Wednesday, March 22, 2006

Tales from the Back of the House

So I was poking around Scott the Reader's blog and saw that he's got some great stories about his time as a movie theater manager here in New York. I'd worked for the same company for a while with Scott and have a few stories of my own. It's amusing to me now when I talk to new friends and find out just how many of them were movie theater managers in the past, it's like I've started a collection. Oddly enough, I haven't run into any former concession stand staff since back then, but what good stories could they have? Scott already covered the Great Real Butter Debacle of 1988, what else is there?

One of my colleagues (let's call him Bob) campaigned like mad to get his own theater. Every chance he had, he'd push and push for news of new theaters in our area, and since we were expanding like the spendthrift company we were, Bob soon got his wish, opening a new theater with three screens. They weren't very busy, but the place was his to run and he was in heaven. When Bob's brother got engaged, Bob requested the weekend of the wedding off. Since he only had one assistant manager, someone else had to come in to cover. As time ran out, the district manager hired a new assistant and rushed his training into two days to get him up to speed, ordering Bob to teach the new guy how we prepared nightly deposits. Since new hires weren't supposed to count cash until after a two-week probation period, Bob was skeptical but followed orders.

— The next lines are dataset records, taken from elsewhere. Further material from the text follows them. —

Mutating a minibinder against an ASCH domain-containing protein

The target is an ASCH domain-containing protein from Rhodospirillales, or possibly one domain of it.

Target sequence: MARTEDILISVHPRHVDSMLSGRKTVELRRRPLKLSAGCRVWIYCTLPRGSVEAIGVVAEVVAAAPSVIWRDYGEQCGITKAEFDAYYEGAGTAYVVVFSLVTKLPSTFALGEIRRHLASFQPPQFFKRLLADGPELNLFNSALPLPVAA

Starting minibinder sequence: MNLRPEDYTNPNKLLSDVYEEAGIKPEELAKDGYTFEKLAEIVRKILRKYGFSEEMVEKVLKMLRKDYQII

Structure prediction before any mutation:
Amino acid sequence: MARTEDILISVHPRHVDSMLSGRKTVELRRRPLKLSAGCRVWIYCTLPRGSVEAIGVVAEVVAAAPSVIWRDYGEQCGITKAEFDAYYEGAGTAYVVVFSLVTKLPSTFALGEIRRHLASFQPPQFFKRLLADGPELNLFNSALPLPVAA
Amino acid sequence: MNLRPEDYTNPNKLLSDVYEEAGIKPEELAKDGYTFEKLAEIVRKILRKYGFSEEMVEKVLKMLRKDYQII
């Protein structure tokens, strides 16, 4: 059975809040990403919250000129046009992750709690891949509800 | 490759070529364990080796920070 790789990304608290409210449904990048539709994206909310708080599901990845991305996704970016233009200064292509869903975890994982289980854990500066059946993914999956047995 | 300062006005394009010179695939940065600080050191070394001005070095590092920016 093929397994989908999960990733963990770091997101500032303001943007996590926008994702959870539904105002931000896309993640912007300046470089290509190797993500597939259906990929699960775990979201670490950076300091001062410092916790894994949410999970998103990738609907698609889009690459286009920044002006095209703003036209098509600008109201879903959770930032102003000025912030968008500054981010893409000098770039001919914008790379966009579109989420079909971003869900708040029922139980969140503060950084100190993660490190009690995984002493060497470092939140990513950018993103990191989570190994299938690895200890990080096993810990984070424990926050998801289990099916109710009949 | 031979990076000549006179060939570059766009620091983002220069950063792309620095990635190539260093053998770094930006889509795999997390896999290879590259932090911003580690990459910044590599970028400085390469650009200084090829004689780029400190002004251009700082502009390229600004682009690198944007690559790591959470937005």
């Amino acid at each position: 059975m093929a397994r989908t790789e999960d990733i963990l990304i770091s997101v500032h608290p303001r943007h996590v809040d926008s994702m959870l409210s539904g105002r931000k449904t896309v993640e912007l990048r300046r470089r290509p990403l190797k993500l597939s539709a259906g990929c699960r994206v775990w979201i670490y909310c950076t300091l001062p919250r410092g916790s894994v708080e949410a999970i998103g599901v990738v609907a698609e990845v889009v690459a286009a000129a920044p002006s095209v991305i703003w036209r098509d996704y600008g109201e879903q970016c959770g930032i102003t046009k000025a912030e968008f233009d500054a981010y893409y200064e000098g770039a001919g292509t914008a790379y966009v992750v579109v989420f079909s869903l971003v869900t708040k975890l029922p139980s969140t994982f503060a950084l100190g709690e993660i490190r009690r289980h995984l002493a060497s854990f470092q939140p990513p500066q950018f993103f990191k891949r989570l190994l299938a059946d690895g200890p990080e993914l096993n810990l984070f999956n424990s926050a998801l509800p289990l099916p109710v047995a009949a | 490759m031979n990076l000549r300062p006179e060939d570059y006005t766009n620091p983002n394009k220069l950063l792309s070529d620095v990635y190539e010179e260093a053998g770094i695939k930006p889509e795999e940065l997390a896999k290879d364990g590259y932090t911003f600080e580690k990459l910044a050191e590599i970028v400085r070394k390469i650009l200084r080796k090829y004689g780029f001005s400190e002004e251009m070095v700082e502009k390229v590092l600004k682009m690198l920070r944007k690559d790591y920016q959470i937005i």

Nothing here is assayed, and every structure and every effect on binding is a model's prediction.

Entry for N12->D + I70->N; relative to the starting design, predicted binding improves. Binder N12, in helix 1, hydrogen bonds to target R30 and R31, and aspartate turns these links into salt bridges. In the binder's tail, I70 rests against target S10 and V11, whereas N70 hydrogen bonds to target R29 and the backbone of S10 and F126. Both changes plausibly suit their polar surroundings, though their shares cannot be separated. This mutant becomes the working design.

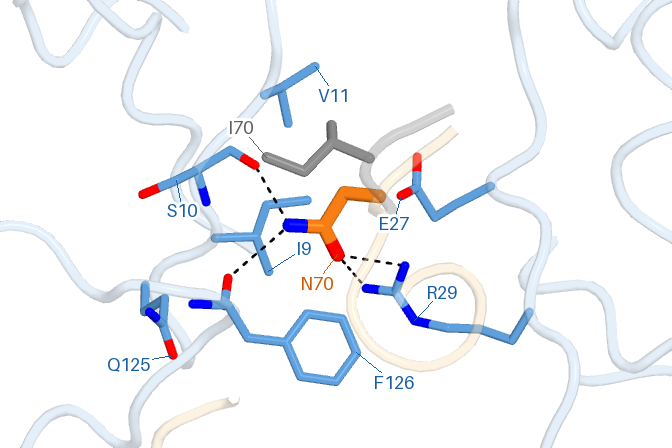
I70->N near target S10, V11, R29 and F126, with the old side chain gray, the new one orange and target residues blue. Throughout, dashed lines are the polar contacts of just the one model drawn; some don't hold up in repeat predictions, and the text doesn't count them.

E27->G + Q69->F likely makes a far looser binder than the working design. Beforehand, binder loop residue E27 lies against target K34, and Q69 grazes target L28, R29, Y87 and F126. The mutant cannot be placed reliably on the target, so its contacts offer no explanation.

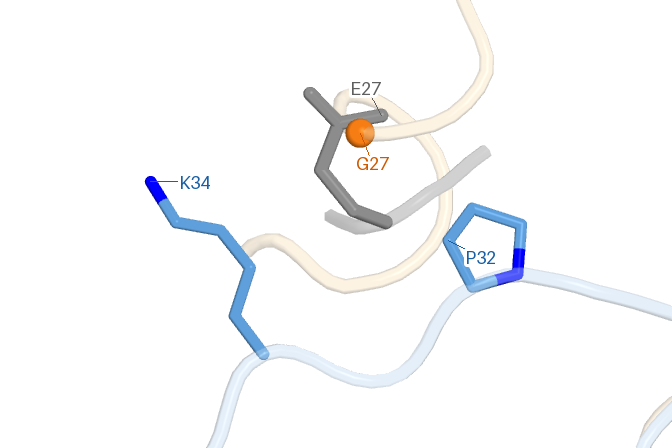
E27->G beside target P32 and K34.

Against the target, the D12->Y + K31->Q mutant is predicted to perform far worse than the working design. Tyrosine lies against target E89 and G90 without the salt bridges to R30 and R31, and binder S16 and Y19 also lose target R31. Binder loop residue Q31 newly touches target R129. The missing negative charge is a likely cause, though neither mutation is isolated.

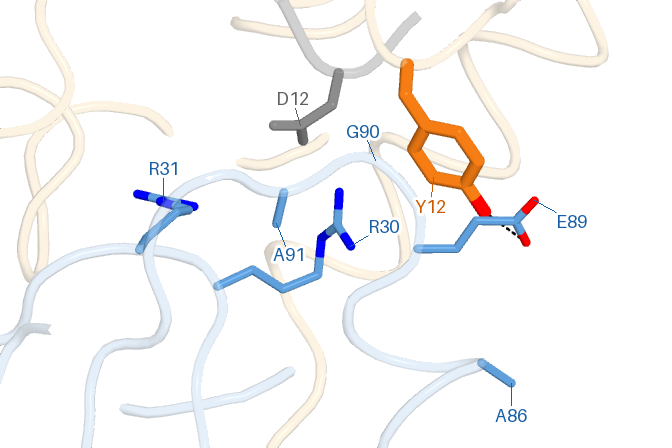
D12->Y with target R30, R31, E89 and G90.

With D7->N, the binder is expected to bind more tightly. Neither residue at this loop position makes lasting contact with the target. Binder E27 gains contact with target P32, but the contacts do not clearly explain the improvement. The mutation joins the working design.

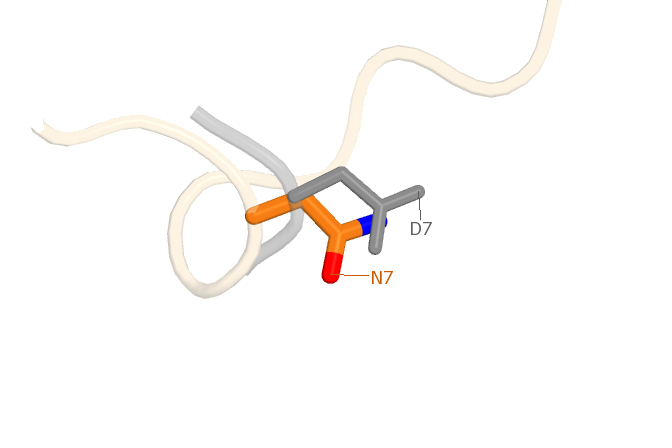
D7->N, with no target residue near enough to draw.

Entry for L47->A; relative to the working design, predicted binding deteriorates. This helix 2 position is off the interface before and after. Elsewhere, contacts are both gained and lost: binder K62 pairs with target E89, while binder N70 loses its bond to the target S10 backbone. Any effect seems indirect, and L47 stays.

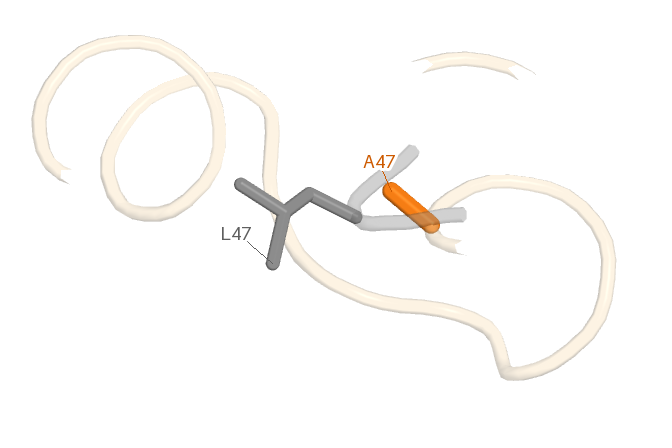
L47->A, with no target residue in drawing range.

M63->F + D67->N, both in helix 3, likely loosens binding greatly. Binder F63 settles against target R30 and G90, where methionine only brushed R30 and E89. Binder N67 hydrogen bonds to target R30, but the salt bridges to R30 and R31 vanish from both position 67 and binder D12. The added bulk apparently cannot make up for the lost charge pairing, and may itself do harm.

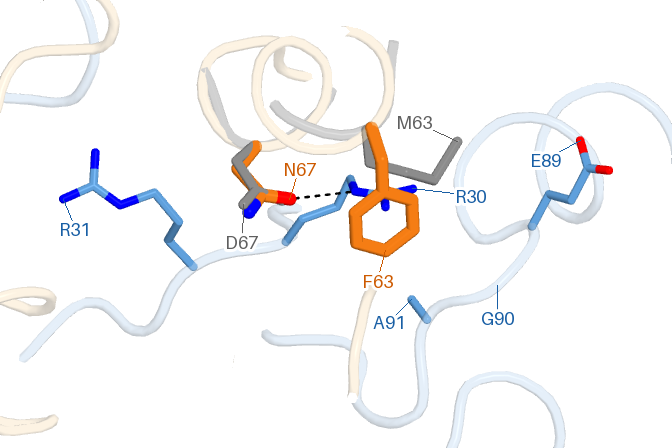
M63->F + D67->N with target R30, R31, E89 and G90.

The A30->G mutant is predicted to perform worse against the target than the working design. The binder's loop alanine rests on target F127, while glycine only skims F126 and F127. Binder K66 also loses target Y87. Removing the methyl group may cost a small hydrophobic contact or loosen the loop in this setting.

He arrived back at his theater on Monday to a ringing phone. It was the bank, calling to notify him that the two weekend deposits were each short $2000. Bob called the new assistant to find out what went wrong. "This number is not in service." The district office called the police. The address on the new assistant's application was false. Bob, bound by protocol, was fired, but the regional vice president called in a favor with another theater chain to get him a job. Bob started in a multiplex on Christmas Day. He walked into an opening-night showing of The Godfather Part III just in time to hear two patrons shooting at each other.

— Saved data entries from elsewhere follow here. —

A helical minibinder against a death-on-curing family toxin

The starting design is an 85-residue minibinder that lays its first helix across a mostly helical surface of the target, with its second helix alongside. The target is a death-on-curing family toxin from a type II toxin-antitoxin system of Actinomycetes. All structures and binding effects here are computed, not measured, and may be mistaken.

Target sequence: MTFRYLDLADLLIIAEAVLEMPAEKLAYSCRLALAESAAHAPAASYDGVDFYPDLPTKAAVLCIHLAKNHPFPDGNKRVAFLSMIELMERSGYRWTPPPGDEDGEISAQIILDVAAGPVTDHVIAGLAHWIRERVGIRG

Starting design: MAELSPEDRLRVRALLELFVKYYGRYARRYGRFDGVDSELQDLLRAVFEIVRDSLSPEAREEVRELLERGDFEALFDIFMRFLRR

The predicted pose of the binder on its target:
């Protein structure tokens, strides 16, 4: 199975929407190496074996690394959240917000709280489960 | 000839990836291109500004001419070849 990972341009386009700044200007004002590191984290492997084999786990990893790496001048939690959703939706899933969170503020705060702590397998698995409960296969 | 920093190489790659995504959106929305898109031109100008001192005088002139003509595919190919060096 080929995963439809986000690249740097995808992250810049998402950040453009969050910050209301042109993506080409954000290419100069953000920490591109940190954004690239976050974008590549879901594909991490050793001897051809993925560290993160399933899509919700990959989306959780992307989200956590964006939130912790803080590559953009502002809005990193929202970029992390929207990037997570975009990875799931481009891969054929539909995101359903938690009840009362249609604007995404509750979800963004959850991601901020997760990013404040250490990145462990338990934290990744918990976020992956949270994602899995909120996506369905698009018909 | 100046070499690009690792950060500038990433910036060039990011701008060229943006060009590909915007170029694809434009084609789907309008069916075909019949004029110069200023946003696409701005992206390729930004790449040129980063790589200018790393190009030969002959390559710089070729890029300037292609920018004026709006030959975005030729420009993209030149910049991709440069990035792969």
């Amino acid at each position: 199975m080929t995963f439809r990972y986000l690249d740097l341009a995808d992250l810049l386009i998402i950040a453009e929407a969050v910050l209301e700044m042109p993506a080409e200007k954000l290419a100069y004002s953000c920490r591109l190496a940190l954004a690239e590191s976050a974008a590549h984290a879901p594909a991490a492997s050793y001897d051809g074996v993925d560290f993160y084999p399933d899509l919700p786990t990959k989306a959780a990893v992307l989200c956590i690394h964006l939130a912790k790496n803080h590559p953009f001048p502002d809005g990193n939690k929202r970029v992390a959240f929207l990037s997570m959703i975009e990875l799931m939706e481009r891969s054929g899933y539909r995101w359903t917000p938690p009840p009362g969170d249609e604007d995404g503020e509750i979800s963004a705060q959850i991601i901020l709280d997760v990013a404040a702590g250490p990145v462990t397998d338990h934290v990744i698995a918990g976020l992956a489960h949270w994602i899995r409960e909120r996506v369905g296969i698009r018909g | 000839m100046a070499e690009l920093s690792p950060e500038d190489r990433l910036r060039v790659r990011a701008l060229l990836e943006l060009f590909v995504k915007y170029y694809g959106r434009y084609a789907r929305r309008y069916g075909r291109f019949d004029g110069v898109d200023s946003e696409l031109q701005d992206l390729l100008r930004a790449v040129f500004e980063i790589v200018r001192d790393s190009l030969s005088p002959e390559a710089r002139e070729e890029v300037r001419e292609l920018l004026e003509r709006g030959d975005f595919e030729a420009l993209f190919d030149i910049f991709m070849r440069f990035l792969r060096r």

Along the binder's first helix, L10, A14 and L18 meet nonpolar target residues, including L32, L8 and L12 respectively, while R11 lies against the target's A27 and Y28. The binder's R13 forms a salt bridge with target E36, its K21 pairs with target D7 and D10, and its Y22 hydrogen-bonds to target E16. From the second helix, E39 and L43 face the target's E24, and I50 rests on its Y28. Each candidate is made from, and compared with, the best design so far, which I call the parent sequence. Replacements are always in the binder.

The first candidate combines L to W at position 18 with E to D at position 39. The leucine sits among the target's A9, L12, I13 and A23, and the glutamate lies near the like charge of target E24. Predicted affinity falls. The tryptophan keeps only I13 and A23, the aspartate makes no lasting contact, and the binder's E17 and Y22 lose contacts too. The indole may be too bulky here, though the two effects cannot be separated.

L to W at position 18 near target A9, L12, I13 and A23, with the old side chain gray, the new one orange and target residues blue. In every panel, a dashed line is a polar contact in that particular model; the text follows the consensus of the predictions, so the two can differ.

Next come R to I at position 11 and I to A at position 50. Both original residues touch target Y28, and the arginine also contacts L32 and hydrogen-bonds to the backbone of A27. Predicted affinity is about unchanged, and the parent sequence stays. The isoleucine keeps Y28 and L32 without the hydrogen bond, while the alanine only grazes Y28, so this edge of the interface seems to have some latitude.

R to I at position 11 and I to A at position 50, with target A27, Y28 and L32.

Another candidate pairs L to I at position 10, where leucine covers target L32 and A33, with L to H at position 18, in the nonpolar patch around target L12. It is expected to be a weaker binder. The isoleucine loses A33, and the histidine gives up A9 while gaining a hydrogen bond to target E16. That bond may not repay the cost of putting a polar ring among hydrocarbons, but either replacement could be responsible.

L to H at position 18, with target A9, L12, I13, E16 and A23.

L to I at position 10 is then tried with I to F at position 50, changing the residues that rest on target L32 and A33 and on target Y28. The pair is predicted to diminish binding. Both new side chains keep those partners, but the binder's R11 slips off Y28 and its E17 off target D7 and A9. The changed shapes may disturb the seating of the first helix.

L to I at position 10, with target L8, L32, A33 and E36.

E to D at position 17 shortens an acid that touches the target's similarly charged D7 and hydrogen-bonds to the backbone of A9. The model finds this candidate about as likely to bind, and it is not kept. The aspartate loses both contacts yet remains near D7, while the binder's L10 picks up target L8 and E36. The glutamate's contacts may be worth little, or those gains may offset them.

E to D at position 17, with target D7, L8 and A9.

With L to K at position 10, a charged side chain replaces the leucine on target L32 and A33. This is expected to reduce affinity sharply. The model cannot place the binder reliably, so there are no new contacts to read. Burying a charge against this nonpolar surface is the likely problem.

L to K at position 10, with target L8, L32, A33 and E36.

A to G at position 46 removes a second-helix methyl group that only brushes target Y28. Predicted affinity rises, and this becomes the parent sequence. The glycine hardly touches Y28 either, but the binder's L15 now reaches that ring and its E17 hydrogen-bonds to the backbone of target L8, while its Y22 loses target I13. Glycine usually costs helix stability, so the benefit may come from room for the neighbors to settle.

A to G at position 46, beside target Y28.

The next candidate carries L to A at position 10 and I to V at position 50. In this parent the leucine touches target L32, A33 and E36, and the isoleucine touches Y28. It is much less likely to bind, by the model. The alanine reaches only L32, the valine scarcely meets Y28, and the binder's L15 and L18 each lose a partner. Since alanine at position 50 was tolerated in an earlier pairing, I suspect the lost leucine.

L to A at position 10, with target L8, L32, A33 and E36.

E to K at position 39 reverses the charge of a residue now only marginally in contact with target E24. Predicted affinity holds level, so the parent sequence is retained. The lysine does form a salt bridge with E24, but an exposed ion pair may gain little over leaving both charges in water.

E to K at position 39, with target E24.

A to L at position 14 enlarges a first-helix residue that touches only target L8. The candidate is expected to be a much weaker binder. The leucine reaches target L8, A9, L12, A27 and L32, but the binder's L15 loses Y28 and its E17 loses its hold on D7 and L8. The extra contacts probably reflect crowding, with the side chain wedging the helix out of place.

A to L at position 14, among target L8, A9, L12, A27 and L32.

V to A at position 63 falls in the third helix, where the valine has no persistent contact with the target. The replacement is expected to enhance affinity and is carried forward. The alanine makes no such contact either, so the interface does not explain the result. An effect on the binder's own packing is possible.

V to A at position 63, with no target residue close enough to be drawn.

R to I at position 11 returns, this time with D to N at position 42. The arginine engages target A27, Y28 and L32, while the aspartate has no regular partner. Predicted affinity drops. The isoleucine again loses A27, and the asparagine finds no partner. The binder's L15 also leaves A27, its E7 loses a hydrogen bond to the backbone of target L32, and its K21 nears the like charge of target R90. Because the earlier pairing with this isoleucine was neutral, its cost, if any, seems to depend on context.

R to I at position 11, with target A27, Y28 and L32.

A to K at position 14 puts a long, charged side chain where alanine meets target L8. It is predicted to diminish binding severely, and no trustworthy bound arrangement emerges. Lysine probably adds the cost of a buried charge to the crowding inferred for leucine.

Cineplex spent a lot of dough buying small local chains and individually owned theaters, so a chain of three family-owned theaters on Long Island was right up their alley. The existing employees were kept on, despite any idiosyncracies some of them might have. I met Clancy, one of the new CO managers, at a regional meeting and found him certifiable. He rambled on at the meeting as the region's film buyer listed the summer's major releases, shouting out in reaction to the stars and films he approved of and razzing the ones he didn't. Cold cuts were supplied, and he turned to me with a huge sandwich he'd built for himself. I joked that he should at least cut it in half before attacking it. Clancy replied that he'd have to use his sword to do so, but since it was outside in his van, it wouldn't be a problem. That Halloween, his theater continued their tradition of having the staff dress in costume. Clancy wore a sheriff's outfit and patrolled the aisles. To this day, I'm surprised he was not arrested that night after he broke up a necking teenaged couple by aiming his double-barrel shotgun at them and yelling, "Knock it off!"

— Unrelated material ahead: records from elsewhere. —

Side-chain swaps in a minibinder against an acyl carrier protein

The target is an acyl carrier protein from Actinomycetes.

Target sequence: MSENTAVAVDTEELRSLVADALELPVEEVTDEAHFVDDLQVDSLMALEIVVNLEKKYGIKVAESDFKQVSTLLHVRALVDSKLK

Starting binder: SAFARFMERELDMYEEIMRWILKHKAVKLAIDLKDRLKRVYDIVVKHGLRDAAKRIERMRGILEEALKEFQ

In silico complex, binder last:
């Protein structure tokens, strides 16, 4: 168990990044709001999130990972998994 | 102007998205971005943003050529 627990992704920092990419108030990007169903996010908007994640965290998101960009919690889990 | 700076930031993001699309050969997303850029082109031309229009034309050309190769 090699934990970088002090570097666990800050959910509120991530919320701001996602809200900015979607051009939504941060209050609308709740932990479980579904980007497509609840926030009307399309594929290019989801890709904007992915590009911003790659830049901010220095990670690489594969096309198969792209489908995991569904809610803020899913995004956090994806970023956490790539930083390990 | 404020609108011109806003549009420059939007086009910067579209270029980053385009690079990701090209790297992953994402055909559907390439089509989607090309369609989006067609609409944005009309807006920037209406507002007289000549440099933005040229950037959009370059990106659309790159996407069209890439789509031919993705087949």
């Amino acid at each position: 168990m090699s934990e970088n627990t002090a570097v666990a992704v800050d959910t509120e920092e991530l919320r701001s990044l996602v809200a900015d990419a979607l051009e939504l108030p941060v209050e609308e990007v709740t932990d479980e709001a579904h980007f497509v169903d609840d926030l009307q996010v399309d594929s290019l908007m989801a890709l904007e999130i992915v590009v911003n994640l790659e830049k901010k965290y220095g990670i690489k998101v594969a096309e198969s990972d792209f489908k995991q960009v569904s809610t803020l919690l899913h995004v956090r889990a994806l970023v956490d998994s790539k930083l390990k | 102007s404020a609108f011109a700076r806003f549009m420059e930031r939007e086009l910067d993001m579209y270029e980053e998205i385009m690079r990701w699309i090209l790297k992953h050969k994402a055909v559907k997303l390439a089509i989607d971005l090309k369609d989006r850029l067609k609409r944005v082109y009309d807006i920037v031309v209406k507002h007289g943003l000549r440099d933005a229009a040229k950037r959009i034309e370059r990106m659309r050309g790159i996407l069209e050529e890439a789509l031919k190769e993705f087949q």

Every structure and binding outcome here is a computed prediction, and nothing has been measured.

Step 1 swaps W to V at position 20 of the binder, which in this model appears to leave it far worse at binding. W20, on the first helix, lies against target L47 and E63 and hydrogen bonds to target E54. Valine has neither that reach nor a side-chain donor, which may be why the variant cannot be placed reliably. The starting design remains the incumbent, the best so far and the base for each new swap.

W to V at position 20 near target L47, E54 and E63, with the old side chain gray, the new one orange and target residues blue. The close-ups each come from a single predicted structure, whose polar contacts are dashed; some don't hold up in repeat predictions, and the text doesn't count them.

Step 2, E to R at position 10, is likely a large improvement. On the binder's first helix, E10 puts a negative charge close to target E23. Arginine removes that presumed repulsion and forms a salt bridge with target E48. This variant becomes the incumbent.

One of the theaters I worked in was running Born on the Fourth of July. Say what you will about Oliver Stone, but I've never seen a film more capable of changing the atmosphere in a theater. The Vietnam sequence set each audience on edge from the first close-up of Cruise on patrol in the hot sun. Not everyone could take it. It wasn't unusual to see strong, able-bodied men stumbling out of the theater in a cold sweat. One night as I watched from the back of the theater, I noticed one row of patrons jumping in surprise one-by-one. Oh great, I thought, we've got a mouse, but as I was about to take a closer look, I saw the reason for their surprise wasn't a mouse at all, but a woman crawling on her belly through the row, her husband hunched over behind her calling to her. I rushed down the aisle in time to hear her rasping, "I gotta get out of the shit! Charlie's everywhere!" Her husband and I managed to get her to the lobby and into a chair, but she continued to think she was in the midst of combat. I ran off to call an ambulance, but when I came back, they were ducking out the front door, embarrassed.

2 comments:

Scott the Reader said...

Ah yes, the good old Cineplex Odeon days. We didn't realize how good we had it there for a while, until it all went to hell.

Webs said...

That crawling woman? I'd pay good money to see her watch "Saving Private Ryan".